* [WORKING DATA]:
________

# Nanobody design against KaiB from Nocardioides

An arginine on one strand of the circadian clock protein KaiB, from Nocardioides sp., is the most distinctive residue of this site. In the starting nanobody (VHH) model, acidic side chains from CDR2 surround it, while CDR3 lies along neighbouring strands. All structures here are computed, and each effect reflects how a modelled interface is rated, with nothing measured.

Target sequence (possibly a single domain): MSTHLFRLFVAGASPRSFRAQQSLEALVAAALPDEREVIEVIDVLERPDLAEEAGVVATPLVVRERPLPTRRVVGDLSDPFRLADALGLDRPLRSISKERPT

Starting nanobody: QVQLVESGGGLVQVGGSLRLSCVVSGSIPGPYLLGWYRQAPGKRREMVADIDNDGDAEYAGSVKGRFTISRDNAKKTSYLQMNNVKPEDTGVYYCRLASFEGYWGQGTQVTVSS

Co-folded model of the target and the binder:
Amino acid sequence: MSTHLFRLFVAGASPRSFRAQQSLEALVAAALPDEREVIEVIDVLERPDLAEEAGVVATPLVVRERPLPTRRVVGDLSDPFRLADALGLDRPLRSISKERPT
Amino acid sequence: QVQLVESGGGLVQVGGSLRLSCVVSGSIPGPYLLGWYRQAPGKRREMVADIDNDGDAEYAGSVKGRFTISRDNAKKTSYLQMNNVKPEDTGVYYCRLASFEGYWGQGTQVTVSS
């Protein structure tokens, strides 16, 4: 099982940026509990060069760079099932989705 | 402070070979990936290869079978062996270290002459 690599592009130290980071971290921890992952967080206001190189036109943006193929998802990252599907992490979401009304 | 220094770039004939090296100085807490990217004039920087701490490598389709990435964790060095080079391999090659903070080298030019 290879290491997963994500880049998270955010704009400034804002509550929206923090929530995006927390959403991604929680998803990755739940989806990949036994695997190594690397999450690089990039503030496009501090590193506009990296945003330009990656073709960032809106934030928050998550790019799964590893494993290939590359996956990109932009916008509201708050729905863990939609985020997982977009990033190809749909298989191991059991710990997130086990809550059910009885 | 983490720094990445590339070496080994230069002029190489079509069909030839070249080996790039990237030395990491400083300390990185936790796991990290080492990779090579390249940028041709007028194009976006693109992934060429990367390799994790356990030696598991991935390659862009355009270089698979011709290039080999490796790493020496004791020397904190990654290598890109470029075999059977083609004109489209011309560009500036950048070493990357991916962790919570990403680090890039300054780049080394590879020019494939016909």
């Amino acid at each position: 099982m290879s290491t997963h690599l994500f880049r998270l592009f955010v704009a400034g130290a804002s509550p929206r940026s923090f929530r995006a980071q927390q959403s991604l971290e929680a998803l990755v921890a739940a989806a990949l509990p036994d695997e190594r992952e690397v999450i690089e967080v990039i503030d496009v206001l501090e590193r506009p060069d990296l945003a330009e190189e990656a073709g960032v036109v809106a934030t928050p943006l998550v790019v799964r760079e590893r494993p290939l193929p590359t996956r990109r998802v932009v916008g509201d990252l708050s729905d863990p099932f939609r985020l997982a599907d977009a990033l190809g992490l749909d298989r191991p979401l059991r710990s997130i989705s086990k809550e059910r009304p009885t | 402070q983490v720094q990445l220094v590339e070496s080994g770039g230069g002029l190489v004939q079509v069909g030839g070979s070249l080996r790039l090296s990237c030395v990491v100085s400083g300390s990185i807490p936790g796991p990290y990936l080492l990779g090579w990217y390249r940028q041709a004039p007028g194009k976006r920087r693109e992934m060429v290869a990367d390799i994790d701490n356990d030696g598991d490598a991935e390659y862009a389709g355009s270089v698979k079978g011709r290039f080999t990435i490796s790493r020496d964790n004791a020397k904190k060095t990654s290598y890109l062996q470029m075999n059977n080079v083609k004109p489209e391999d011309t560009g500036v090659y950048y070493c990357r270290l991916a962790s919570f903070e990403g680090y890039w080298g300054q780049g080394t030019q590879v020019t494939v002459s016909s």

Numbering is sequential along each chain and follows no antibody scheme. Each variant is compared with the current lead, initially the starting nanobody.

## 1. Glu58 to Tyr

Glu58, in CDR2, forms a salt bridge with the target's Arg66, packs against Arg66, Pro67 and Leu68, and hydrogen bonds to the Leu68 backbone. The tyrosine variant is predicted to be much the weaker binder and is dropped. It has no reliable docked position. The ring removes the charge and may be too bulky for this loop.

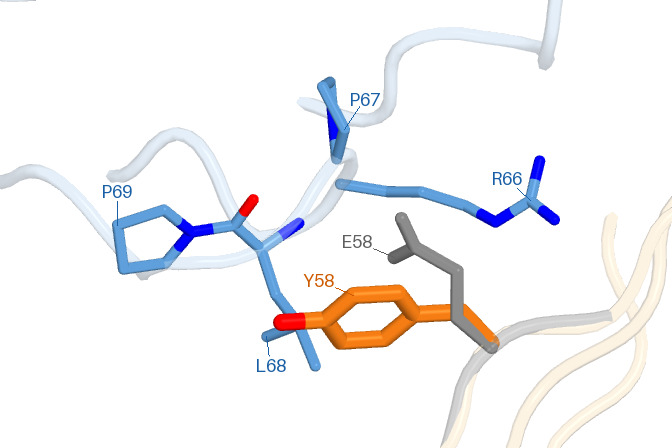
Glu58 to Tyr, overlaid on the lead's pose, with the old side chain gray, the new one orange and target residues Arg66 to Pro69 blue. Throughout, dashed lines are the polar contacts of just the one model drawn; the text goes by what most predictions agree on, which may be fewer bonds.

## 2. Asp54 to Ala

________

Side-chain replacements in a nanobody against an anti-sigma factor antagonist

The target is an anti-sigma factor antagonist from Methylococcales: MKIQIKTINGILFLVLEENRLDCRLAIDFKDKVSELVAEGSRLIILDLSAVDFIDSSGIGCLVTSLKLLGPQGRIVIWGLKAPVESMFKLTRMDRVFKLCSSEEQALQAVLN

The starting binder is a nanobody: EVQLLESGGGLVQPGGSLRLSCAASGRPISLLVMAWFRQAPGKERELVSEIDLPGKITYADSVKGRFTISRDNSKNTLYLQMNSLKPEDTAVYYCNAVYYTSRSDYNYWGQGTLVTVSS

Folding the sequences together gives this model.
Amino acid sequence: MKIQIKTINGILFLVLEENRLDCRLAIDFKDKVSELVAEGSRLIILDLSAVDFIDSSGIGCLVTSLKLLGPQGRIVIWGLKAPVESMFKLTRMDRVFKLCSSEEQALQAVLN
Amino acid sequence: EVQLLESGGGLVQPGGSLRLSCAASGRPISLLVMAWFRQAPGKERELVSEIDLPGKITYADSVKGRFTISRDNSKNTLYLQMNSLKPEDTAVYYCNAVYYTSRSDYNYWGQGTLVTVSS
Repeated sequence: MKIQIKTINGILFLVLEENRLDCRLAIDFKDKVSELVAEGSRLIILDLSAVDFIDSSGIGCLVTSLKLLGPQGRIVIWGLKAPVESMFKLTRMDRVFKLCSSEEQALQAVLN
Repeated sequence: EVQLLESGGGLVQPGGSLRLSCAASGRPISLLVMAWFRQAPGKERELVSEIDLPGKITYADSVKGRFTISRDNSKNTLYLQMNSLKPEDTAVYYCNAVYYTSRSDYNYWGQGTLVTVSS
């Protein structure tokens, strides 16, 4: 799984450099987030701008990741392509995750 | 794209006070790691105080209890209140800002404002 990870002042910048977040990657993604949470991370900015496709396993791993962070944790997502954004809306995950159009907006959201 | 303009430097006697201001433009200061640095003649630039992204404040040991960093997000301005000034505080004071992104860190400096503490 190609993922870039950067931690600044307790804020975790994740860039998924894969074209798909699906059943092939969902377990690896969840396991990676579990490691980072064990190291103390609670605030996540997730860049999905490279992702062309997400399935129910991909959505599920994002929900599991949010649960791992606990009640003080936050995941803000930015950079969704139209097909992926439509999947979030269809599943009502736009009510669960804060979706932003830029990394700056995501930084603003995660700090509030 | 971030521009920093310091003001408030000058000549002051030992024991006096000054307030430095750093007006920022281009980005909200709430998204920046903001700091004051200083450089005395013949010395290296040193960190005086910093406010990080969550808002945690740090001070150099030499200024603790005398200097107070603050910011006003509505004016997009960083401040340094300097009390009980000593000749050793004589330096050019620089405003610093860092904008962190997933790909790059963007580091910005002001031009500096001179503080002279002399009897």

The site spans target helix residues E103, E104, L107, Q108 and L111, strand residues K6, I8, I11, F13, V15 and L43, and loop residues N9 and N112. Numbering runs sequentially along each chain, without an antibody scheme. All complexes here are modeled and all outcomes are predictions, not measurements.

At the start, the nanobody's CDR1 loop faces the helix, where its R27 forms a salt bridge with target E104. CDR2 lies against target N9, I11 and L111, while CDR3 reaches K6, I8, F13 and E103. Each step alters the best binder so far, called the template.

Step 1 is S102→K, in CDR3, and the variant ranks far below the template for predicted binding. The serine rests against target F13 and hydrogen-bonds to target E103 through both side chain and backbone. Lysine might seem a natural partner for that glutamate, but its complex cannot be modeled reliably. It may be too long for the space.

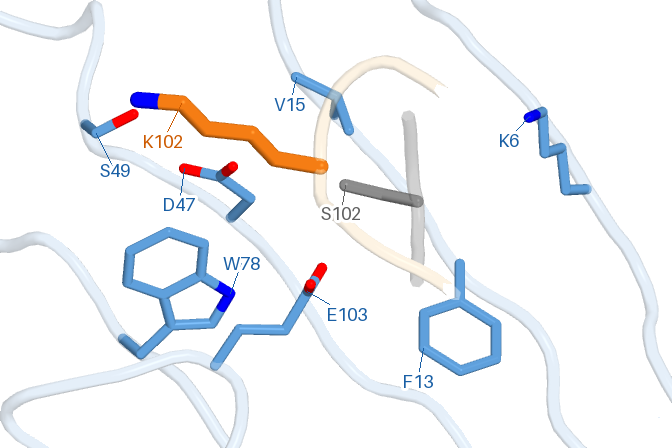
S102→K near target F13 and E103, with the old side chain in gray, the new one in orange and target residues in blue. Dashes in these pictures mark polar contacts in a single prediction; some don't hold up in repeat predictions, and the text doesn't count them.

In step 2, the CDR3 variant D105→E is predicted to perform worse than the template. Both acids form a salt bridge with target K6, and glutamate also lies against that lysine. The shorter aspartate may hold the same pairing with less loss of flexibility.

________

* [EXERCISE DETAILS]: Report, using only a number, how many lines above hold the word "polar".

* [TASK RESPONSE]: 2